■ YOUR ASSIGNMENT
Look below. Copy each line that has "Pseudomonadota" in it.

Records from a data collection

════

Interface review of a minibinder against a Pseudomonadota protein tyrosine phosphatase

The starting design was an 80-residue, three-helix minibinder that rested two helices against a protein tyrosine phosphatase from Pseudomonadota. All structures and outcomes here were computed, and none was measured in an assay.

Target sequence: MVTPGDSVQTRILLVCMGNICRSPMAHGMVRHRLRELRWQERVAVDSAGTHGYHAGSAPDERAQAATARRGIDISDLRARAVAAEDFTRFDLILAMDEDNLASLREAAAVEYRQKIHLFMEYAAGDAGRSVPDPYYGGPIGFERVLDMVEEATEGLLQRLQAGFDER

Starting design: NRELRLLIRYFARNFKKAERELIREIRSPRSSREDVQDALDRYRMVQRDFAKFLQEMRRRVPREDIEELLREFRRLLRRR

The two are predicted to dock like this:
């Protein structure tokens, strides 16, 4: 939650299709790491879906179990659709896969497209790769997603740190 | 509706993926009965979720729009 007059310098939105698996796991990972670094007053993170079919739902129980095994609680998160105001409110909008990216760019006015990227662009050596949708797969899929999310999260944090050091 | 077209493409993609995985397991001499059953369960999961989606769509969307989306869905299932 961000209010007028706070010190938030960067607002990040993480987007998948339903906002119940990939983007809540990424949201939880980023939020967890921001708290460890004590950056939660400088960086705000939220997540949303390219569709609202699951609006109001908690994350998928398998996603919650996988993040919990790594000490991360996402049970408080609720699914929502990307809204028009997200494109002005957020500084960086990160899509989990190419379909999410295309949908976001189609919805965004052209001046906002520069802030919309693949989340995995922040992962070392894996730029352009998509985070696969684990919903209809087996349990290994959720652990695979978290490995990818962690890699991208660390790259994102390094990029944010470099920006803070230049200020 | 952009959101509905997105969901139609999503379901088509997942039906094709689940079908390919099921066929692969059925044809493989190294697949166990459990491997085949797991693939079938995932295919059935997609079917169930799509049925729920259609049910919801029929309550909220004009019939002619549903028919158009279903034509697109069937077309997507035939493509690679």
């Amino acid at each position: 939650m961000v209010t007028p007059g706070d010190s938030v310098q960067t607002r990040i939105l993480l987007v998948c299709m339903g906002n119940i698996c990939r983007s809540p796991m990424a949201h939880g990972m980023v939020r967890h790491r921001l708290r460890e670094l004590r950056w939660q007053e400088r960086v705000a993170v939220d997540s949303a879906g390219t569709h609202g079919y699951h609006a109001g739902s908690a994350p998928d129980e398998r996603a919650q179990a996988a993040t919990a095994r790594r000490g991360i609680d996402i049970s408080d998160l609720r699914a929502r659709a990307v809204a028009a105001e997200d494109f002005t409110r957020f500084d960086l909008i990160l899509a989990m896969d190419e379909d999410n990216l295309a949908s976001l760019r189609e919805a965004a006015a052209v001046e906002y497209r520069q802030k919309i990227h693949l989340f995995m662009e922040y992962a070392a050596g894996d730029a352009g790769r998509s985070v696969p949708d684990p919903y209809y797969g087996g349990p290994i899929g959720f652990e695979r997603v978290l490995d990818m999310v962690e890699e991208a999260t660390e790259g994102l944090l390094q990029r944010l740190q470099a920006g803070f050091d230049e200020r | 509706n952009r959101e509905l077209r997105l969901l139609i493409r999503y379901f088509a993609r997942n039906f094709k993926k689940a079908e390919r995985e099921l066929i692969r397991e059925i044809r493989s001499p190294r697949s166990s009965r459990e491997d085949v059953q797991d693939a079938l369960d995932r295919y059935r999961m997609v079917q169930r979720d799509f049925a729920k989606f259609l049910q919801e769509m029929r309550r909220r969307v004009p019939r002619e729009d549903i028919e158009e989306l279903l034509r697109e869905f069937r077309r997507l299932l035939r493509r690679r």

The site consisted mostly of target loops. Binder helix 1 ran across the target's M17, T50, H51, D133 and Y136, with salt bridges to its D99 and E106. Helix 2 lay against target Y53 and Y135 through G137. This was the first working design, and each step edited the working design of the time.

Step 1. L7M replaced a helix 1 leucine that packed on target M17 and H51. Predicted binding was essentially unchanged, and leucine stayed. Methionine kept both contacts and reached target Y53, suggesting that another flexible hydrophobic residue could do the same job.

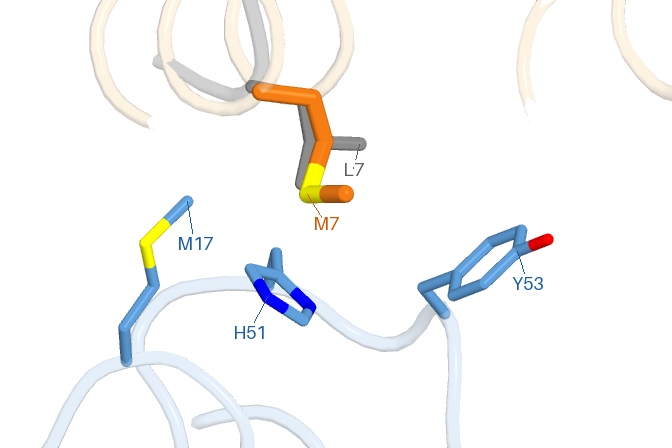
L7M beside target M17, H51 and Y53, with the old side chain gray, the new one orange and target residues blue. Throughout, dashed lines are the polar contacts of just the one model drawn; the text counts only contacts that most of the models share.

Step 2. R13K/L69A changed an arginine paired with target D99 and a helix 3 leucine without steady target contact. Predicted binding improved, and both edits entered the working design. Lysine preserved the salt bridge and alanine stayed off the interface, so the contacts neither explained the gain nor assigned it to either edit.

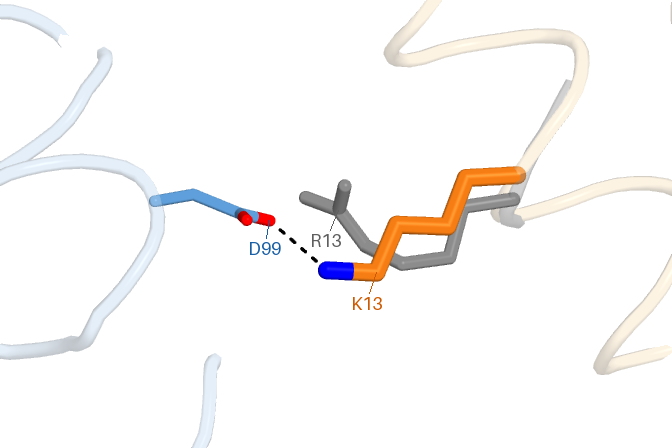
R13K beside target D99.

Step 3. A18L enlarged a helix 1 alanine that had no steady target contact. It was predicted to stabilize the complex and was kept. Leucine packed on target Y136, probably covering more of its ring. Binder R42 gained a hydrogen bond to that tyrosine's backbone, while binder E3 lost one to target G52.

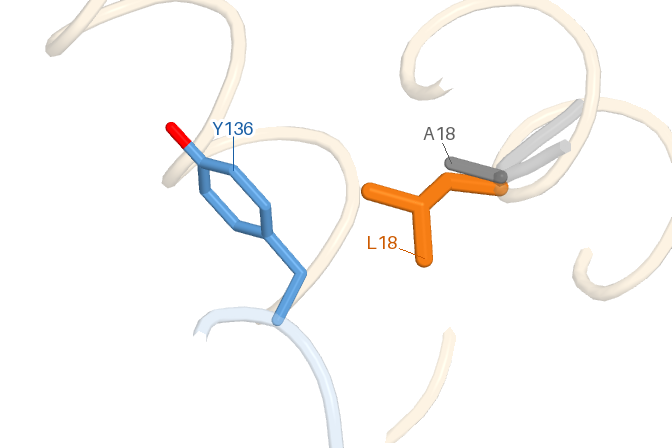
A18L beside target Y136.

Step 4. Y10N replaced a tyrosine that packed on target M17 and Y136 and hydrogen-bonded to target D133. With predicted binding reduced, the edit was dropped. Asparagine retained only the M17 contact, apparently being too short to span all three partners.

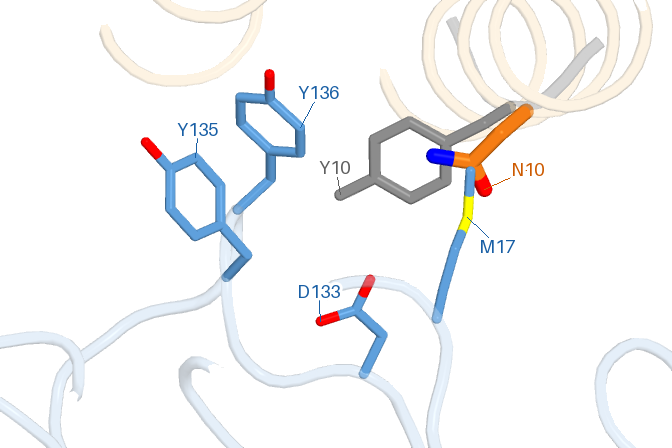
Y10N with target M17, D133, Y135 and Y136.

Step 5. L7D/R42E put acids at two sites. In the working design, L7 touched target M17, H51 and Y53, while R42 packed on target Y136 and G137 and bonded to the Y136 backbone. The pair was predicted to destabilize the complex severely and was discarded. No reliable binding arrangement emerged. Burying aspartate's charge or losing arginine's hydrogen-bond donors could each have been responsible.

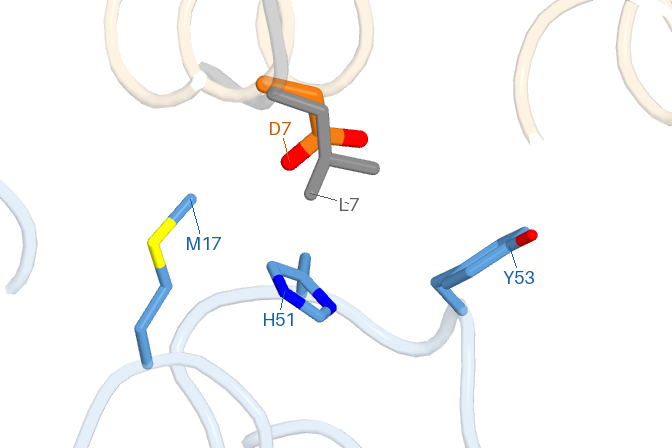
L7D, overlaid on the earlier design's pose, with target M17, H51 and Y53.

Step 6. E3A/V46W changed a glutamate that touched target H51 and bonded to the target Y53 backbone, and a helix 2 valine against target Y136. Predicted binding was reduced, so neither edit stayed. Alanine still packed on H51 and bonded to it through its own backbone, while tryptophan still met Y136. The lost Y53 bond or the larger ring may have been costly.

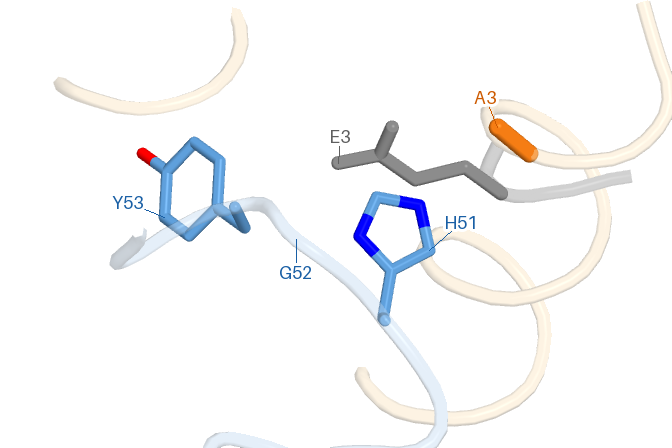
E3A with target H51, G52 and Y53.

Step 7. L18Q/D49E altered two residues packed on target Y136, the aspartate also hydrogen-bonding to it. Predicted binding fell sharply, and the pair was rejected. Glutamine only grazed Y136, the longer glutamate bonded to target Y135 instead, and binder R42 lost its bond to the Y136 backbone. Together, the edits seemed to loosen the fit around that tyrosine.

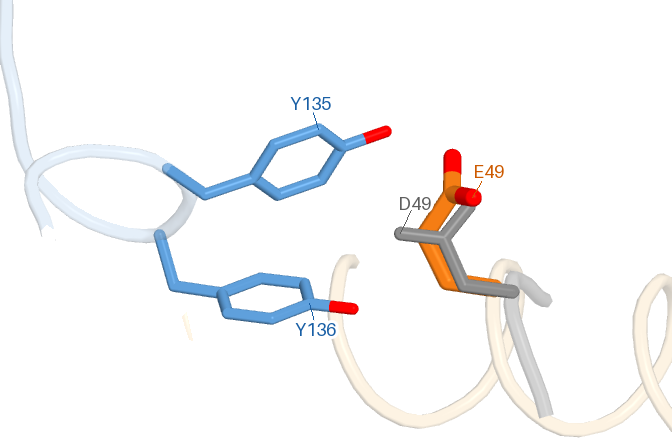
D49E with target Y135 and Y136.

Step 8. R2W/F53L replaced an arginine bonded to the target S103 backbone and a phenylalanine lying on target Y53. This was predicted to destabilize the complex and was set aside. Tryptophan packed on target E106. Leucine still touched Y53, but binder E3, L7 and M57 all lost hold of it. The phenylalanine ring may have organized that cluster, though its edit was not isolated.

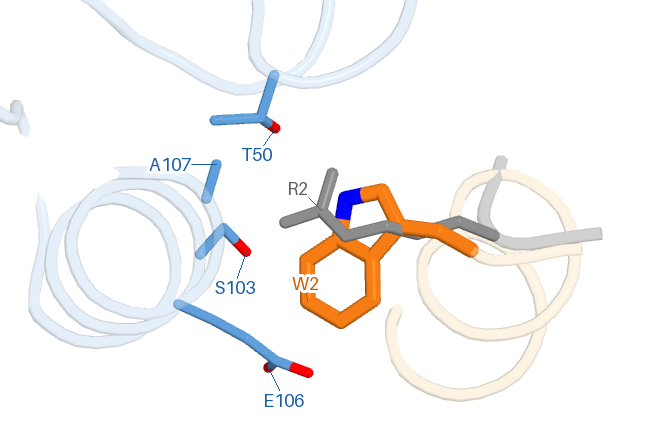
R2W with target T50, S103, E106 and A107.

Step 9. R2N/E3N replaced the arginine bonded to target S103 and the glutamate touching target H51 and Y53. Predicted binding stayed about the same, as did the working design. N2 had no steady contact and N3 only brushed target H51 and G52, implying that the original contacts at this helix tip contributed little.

════

■ RESPONSE TO THIS EXERCISE
Interface review of a minibinder against a Pseudomonadota protein tyrosine phosphatase
The starting design was an 80-residue, three-helix minibinder that rested two helices against a protein tyrosine phosphatase from Pseudomonadota. All structures and outcomes here were computed, and none was measured in an assay.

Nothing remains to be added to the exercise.